質疑応答・議論では、まず、報告中に出てきた「三位一体」の説明と、使用の意味が求められた。これについて、報告者は、中村が「天」を強調するために、使用したものの、キリスト教の制度には関心が無かったことを指摘している。

続いて、報告中に触れられた『天道遡原』の説明と、その書物が日本や中村に与えた影響について議論がなされた。さらに、この議論に関連して、中村に関する史料で、キリスト教に言及しているものについて問われ、中村のキリスト教に関する認識といった議論に発展した。この議論の過程で、儒教で使われる用語も多用されていることが回答された。

また、中村の「敬天愛人」が生まれた経緯が議論され、「敬天愛人」の形成におけるキリスト教の影響力や儒教との関連性も俎上に載せられた。

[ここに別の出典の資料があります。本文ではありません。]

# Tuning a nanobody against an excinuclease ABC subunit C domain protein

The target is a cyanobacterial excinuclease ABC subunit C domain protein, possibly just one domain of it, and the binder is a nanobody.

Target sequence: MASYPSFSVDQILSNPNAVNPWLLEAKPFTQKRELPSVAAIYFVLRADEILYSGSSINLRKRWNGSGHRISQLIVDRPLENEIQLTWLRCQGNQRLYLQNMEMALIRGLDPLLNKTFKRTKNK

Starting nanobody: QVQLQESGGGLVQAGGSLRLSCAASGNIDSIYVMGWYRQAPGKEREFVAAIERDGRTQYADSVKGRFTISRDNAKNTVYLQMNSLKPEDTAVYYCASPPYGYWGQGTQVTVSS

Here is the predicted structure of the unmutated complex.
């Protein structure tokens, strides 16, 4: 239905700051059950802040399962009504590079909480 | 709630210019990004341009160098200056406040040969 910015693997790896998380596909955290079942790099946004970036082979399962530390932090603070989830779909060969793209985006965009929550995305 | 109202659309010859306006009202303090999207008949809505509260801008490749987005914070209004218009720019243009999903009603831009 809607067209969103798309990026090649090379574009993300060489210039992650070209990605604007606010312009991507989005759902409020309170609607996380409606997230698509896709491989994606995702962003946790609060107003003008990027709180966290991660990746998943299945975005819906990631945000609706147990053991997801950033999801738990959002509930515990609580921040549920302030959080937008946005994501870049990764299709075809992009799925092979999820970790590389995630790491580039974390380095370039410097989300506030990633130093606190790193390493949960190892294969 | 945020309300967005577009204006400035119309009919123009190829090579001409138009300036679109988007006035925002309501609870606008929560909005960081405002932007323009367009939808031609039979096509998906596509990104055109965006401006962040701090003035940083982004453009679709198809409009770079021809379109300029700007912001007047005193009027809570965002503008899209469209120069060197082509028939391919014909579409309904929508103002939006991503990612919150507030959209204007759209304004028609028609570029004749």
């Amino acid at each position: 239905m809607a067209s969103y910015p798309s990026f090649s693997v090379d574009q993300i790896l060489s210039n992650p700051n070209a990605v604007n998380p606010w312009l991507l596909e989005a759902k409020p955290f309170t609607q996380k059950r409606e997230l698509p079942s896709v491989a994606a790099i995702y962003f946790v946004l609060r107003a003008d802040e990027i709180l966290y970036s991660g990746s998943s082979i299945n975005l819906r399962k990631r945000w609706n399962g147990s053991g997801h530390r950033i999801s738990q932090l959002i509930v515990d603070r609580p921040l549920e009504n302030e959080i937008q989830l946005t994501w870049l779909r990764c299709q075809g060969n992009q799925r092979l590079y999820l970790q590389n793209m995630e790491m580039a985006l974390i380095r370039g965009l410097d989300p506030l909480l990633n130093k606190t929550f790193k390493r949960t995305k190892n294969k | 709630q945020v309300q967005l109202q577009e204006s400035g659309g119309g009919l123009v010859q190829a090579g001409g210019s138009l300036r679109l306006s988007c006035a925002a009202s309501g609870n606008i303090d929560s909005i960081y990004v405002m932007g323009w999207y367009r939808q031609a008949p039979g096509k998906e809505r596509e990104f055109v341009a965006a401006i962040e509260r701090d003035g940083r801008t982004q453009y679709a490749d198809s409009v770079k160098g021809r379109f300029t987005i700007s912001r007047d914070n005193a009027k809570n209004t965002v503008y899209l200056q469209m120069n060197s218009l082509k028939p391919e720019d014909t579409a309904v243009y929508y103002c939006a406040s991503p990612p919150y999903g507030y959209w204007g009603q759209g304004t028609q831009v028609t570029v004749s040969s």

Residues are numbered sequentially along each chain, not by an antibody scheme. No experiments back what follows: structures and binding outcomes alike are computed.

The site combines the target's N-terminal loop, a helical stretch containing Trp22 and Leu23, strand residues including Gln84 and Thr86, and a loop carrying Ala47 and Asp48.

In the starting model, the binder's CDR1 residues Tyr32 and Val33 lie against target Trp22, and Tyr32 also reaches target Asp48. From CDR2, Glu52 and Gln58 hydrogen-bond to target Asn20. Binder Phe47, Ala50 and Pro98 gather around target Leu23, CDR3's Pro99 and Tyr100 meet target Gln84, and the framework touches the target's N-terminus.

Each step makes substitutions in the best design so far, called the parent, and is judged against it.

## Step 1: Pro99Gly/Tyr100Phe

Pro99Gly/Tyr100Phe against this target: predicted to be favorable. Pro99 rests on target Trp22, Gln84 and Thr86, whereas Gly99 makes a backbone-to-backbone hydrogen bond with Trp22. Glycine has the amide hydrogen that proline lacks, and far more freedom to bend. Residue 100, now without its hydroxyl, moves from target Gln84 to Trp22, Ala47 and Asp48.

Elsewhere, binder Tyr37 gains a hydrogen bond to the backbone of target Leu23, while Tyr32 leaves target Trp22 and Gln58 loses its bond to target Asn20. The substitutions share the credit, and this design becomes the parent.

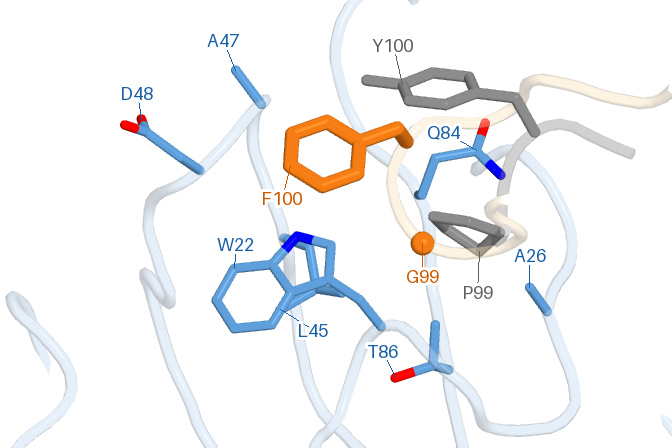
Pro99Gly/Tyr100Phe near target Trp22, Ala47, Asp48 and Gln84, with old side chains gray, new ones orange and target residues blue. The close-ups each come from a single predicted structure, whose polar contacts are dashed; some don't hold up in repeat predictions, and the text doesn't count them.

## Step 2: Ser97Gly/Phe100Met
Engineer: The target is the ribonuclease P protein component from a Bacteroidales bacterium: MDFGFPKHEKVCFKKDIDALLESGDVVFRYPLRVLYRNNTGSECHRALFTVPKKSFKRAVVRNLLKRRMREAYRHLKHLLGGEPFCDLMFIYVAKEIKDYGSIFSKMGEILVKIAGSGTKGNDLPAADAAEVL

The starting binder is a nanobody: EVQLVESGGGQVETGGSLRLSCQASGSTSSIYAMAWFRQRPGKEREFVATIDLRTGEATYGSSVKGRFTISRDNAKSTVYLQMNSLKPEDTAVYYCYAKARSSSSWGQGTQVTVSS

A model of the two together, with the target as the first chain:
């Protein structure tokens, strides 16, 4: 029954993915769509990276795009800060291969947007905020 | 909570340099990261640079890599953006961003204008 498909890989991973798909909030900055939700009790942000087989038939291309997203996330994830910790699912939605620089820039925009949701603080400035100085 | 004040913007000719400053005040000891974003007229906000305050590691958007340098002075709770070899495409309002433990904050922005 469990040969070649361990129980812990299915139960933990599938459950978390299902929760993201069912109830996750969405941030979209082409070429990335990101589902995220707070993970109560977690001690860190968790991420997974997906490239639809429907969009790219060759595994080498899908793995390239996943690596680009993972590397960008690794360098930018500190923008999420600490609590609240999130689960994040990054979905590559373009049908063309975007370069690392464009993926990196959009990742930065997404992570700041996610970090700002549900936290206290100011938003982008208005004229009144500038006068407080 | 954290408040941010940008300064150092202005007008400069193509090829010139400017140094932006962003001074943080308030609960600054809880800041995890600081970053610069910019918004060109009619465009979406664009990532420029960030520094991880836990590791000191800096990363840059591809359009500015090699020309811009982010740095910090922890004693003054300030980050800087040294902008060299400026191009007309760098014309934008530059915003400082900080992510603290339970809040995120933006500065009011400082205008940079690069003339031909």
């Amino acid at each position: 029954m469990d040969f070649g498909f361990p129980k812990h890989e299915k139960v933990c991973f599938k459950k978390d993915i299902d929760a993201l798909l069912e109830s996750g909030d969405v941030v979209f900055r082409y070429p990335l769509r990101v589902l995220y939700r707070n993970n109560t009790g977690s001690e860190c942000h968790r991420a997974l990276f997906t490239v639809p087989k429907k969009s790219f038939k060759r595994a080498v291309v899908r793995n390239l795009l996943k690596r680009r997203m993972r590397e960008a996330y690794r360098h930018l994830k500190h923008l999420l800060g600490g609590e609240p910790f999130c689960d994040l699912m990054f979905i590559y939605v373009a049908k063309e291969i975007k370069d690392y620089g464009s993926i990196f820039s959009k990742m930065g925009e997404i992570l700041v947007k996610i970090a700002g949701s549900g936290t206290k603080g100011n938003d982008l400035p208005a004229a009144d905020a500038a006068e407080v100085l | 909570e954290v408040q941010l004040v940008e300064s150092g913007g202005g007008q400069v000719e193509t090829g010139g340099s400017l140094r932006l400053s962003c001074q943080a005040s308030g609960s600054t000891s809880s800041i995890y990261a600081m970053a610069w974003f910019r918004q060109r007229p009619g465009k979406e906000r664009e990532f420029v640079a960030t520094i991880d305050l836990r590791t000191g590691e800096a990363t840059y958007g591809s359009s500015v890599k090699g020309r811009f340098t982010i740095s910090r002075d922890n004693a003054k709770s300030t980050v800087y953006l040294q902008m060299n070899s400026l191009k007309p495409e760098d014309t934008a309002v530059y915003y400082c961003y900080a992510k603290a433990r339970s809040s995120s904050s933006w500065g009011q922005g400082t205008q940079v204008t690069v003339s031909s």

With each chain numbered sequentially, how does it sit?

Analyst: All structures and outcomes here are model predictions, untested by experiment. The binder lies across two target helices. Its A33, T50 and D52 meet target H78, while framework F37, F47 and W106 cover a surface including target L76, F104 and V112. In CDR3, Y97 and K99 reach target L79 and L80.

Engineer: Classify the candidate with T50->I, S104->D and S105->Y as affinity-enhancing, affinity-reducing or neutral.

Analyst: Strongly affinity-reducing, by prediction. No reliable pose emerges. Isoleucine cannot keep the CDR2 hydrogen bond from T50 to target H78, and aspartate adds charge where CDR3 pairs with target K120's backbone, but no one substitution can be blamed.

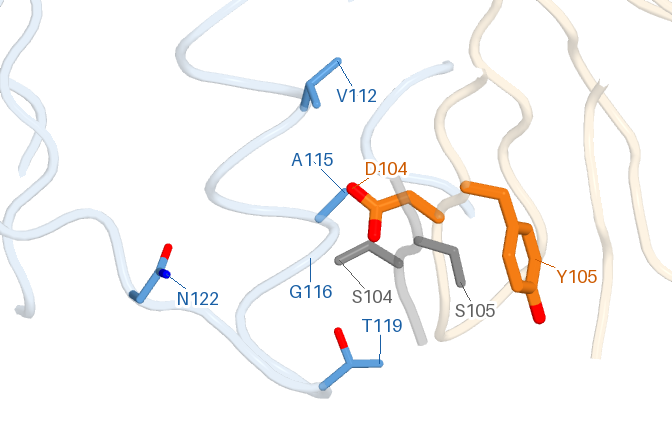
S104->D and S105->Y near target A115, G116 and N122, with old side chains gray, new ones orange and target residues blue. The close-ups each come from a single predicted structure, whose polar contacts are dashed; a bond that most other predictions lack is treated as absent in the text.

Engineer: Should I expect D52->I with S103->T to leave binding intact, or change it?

そして、この議論の延長上で、報告者が「敬天愛人」に着目した契機も問われ、中村の中国観の話にまで及んだ。

 ほかに、中村の著作で使われる用語が統一していないことから、キリスト教の影響について問われた。これについて、中村は信者ではなく、キリスト教を西洋の儒教とみなしているというレスポンスがあった。